◆ **WHAT IS REQUIRED**
Please transcribe the data that follows exactly, from its first line through the line that contains "Structure prediction before".

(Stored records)
=-=-=

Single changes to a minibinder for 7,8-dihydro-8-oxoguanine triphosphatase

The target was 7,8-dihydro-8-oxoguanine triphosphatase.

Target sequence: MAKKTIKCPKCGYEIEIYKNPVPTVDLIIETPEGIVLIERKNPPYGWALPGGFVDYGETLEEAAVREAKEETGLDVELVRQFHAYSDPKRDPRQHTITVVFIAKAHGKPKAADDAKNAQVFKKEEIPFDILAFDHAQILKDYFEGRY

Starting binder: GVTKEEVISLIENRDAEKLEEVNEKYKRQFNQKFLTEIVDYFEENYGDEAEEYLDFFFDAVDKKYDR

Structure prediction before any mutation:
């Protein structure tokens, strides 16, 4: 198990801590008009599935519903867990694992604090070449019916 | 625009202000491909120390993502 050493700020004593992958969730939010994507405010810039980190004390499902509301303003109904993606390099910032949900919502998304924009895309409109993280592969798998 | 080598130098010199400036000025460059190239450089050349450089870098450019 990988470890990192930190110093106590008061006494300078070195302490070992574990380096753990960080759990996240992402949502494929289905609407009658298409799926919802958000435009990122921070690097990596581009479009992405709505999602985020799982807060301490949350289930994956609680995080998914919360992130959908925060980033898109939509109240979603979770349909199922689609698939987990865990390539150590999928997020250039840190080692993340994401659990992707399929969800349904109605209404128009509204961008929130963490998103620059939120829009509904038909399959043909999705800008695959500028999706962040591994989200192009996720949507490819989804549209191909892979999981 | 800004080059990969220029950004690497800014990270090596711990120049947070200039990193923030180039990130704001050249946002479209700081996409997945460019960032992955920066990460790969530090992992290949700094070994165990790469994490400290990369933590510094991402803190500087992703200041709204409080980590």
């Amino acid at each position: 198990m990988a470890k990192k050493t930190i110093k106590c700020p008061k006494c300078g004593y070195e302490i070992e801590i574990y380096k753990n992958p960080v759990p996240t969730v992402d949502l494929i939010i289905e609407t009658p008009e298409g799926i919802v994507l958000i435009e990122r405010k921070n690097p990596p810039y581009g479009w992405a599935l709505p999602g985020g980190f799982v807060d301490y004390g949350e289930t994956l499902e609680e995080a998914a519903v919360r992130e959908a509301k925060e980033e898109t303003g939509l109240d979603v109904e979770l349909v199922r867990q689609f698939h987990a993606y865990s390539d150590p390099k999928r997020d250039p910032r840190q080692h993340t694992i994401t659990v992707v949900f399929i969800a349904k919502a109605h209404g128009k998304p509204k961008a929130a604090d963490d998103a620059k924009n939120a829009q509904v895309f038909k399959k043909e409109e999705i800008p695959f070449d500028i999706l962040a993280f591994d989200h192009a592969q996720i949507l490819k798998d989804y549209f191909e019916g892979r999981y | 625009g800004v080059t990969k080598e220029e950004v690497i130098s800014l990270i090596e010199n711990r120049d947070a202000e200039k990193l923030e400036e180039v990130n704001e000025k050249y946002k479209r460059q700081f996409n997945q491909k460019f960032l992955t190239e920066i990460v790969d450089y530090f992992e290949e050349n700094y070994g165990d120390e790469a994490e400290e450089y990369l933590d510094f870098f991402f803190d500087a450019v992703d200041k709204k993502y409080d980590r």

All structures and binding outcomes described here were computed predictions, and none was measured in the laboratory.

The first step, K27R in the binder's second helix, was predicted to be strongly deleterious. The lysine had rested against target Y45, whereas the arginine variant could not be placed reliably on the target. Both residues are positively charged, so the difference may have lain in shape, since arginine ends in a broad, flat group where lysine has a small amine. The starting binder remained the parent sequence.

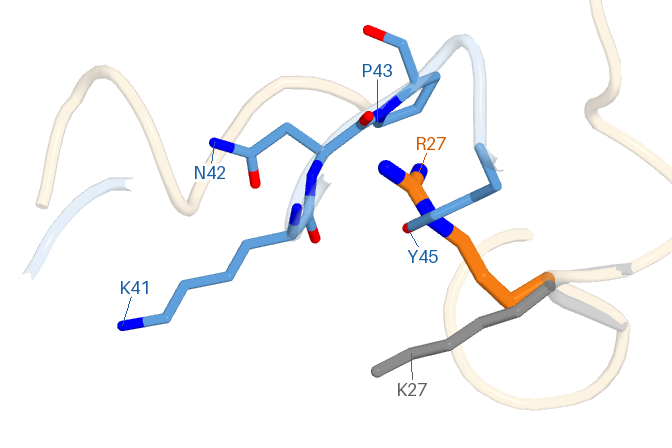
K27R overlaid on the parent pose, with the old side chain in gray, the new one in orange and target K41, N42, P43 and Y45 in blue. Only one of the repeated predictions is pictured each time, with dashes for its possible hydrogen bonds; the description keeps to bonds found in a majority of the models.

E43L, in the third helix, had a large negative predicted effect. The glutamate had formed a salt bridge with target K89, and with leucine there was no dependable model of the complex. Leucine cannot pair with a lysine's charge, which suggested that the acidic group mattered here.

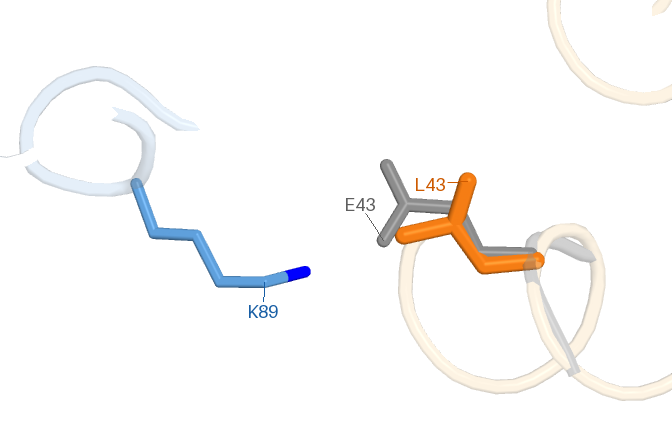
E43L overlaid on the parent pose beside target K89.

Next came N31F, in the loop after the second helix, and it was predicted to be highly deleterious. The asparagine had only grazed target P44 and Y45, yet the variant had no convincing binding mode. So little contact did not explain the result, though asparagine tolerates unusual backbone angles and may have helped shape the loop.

=-=-=

◆ **OUTPUT BELOW**
Single changes to a minibinder for 7,8-dihydro-8-oxoguanine triphosphatase

The target was 7,8-dihydro-8-oxoguanine triphosphatase.

Target sequence: MAKKTIKCPKCGYEIEIYKNPVPTVDLIIETPEGIVLIERKNPPYGWALPGGFVDYGETLEEAAVREAKEETGLDVELVRQFHAYSDPKRDPRQHTITVVFIAKAHGKPKAADDAKNAQVFKKEEIPFDILAFDHAQILKDYFEGRY

Starting binder: GVTKEEVISLIENRDAEKLEEVNEKYKRQFNQKFLTEIVDYFEENYGDEAEEYLDFFFDAVDKKYDR

Structure prediction before any mutation:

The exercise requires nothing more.